L’homme semble en perpétuel conflit avec ce qui l’entoure, fâché contre le monde entier. «C’est un écorché vif», glisse un ancien de Swiss-Ski. Ingérable, il est souvent en retard, rate des rendez-vous avec des sponsors et se voit plusieurs fois amendé. Mais on ne dit pas ce qu’il doit faire à Paul Accola. Condamné à 10 000 francs d’amende, il vient au siège de la fédération, à Berne, paie son dû et donne 10 000 de plus pour la relève! «Il est malin, poursuit notre interlocuteur, et pourtant ça représentait beaucoup d’argent pour lui.»

PLUS DOUÉ QUE CUCHE
Il a du talent à revendre, on le dit plus doué que Didier Cuche. «Oui, il avait un vrai talent naturel. Cuche, c’est différent; lui, c’est un monstre bosseur», analyse William Besse. Homme de terrain, Paul Accola n’a pas que du talent sur les pistes enneigées mais aussi dans les champs. Fan de pelles mécaniques, il participe même à l’émission de télévision allemande Wetten dass… où il est opposé, dans une épreuve d’habileté, au meilleur professionnel autrichien. Surprise, c’est le Suisse qui l’emporte. L’homme a toujours su répondre présent lors des grands rendez-vous. Aux Mondiaux de Vail, en 1999, il gagne la médaille de bronze du combiné mais boude la fête en son honneur au Chalet suisse. «Si ma médaille doit sauver la tête d’un seul de ces minichefs, je la rends», dit-il, toujours en conflit avec Swiss-Ski.

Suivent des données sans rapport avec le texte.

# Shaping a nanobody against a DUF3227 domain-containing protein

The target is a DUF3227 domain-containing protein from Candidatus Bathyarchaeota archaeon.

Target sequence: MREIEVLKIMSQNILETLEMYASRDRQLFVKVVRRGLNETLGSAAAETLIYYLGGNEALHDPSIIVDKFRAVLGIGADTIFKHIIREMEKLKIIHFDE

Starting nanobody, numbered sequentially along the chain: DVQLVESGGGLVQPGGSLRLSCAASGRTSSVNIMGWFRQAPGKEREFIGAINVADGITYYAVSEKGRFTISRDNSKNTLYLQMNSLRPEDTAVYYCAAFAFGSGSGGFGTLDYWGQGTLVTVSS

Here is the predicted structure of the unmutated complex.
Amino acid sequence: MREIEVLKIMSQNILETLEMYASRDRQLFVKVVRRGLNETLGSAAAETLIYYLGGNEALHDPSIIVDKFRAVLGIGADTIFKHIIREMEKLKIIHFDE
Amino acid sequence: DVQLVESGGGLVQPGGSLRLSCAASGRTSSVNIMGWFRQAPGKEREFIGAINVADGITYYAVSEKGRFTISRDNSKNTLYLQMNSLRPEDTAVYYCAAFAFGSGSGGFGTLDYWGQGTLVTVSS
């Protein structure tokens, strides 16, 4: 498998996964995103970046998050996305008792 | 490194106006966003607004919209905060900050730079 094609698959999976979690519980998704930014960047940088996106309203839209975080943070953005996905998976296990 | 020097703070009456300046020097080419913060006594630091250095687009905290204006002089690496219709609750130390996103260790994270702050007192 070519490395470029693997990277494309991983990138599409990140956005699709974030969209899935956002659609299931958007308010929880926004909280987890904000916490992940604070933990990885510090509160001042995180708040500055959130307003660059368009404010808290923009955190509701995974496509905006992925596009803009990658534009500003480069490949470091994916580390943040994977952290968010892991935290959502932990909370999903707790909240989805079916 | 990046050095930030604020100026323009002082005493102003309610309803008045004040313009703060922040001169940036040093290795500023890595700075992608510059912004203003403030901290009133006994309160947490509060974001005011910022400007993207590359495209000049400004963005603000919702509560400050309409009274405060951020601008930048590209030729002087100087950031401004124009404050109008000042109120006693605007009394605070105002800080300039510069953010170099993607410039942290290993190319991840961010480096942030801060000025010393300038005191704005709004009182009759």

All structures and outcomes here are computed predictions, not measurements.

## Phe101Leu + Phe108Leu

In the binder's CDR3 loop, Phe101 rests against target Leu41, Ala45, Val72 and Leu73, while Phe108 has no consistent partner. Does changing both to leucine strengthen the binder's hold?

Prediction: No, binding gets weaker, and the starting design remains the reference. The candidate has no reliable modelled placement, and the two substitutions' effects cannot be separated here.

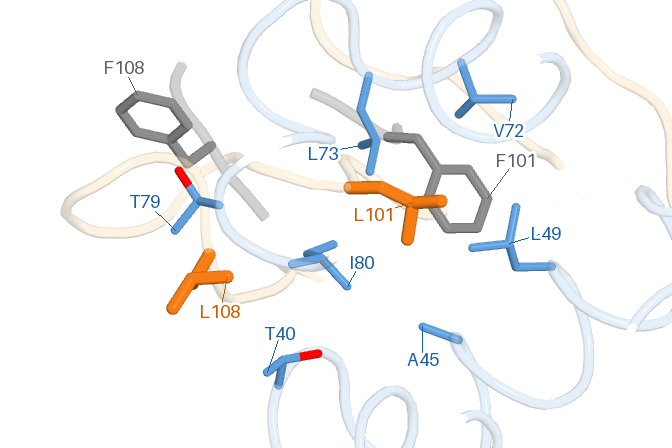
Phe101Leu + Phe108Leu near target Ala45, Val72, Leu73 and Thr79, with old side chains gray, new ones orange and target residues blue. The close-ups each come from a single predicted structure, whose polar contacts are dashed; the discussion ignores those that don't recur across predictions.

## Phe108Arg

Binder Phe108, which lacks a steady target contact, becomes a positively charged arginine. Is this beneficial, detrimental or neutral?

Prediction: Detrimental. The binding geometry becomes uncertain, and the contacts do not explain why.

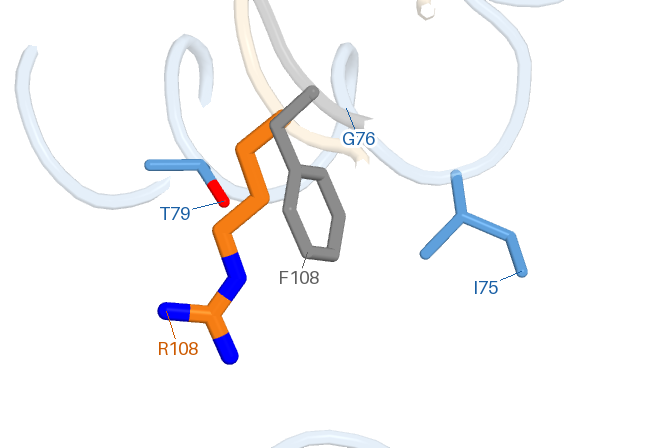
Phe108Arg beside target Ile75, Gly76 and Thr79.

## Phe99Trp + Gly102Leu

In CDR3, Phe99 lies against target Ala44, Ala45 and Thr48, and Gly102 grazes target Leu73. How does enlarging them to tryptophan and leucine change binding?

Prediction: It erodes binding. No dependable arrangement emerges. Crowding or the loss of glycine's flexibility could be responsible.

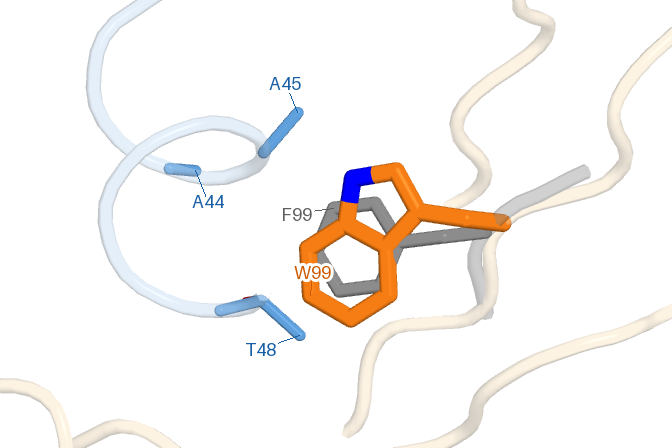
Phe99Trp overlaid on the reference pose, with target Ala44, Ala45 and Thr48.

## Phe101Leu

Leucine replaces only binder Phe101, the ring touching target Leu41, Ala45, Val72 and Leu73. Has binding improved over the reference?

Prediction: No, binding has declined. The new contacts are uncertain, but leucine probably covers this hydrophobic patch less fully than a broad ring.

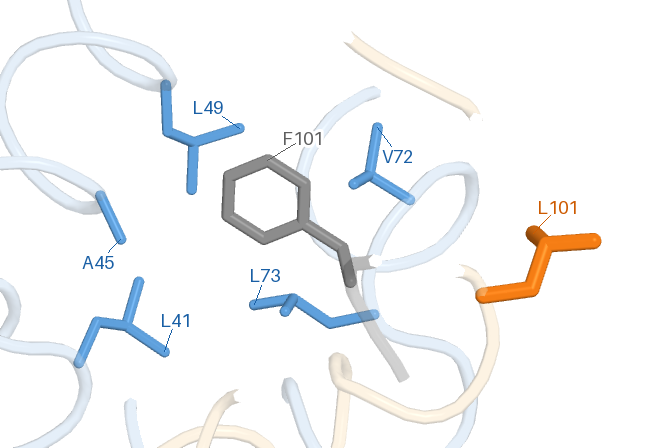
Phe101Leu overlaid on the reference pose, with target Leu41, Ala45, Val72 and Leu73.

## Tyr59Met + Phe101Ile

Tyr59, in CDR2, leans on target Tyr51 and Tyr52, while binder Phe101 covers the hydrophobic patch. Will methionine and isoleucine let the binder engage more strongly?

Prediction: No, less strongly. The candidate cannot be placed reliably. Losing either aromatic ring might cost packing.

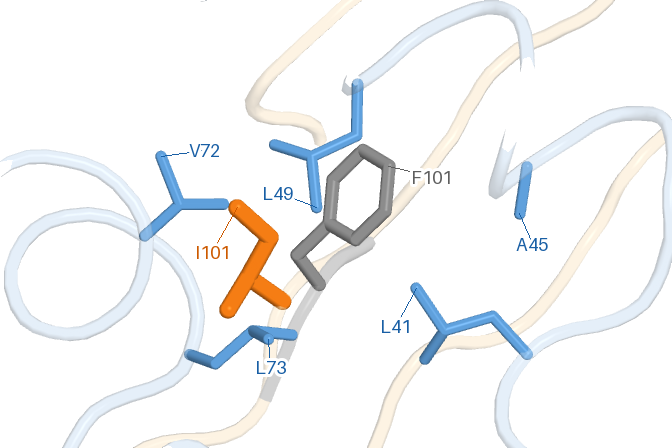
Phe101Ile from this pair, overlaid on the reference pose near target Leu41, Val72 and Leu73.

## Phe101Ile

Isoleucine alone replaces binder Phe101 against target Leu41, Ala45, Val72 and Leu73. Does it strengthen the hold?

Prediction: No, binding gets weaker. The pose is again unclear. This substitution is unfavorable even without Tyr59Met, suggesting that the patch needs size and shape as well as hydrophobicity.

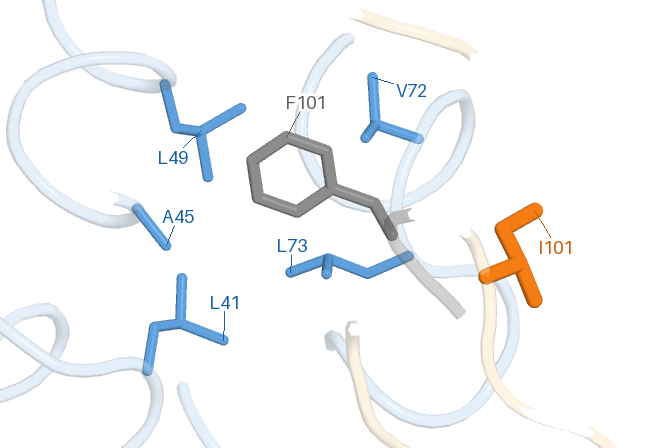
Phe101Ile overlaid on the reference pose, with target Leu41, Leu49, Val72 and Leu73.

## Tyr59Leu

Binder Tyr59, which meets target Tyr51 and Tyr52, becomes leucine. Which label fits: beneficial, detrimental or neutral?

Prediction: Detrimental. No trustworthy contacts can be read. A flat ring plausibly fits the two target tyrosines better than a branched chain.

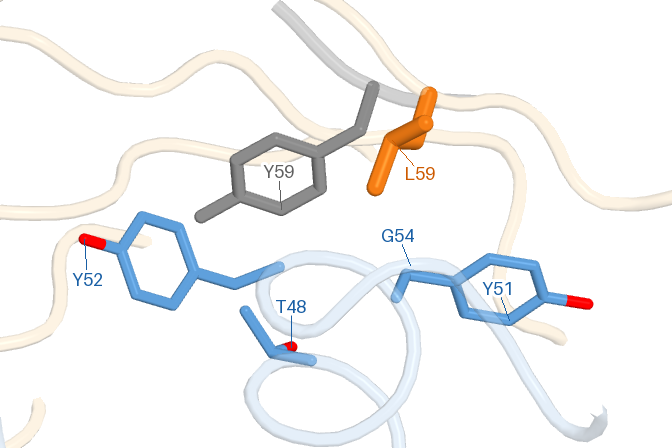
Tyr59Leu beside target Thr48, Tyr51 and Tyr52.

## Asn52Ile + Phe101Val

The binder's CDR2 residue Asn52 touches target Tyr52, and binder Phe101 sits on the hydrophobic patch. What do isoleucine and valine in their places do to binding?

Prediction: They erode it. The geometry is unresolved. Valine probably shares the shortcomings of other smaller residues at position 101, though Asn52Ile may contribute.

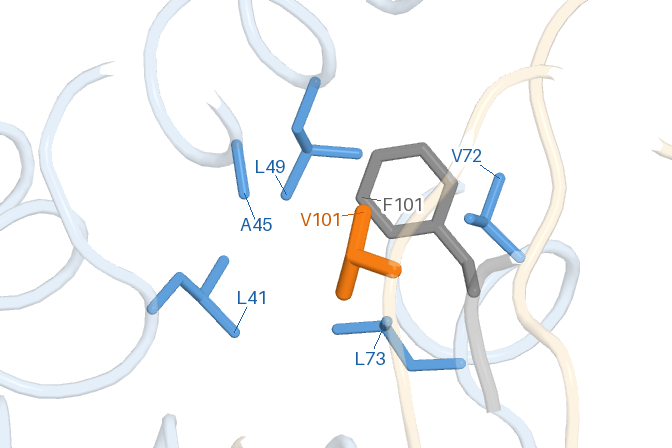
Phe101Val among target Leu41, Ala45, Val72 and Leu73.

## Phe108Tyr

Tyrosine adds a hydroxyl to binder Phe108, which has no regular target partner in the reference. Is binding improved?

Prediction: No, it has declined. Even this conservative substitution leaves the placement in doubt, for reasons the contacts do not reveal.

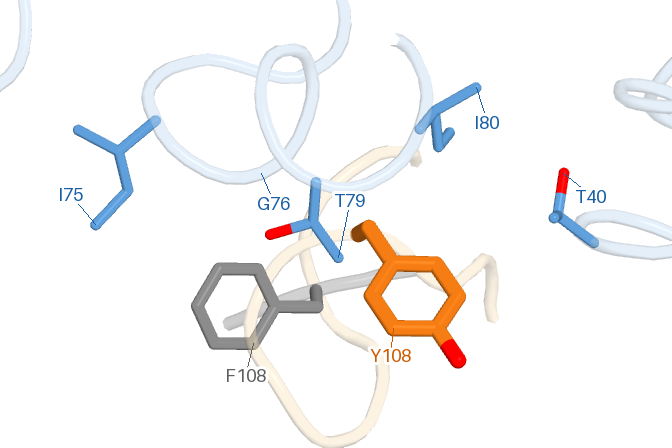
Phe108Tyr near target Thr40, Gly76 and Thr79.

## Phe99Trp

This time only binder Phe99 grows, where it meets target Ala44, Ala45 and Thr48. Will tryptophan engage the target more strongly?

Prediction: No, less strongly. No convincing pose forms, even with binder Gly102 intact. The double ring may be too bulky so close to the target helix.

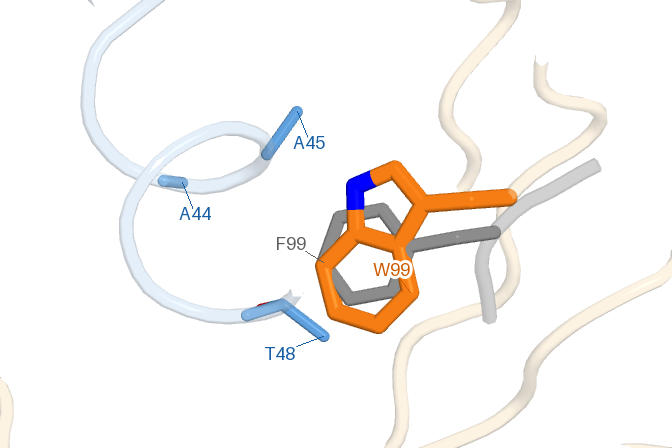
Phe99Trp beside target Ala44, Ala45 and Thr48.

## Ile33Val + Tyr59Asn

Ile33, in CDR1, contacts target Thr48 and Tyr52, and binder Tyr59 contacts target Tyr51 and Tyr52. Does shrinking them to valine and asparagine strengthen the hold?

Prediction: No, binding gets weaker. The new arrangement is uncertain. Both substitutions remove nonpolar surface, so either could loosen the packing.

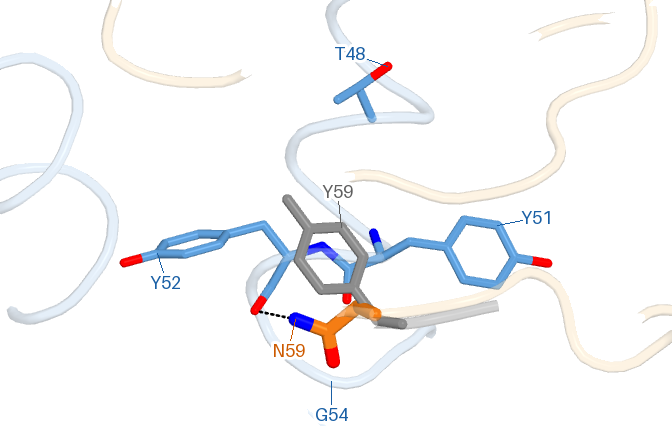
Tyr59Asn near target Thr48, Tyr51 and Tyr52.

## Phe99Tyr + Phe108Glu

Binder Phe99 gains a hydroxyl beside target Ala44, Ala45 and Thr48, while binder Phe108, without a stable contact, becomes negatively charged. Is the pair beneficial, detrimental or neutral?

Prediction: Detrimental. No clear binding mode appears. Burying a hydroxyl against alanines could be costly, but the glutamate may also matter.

Au-delà de ses coups de gueule, Paul Accola est un vrai passionné. D’ailleurs, si on ne le voit plus en Coupe du monde depuis 2005, il n’a jamais vraiment pris congé, preuve de son attachement viscéral au ski. Chez lui, à Davos, il a mis sur pied une fondation qui soutient les jeunes sportifs. Ces dernières années, il s’est engagé en politique auprès de l’UDC, où sa femme est secrétaire générale de la section locale. Deux fois, il s’est présenté comme candidat au parlement davosien, sans succès, comme aux élections fédérales de l’an dernier où, présent sur les listes du parti agrarien, il n’a pas non plus été élu.

Le Grison s’est souvent relevé, après des blessures, après des échecs. Mais aujourd’hui, confronté à la mort de Jann-Andri, passé sous la machine qu’il conduisait, Paul Accola fait face à un drame dont on ne se relève jamais complètement.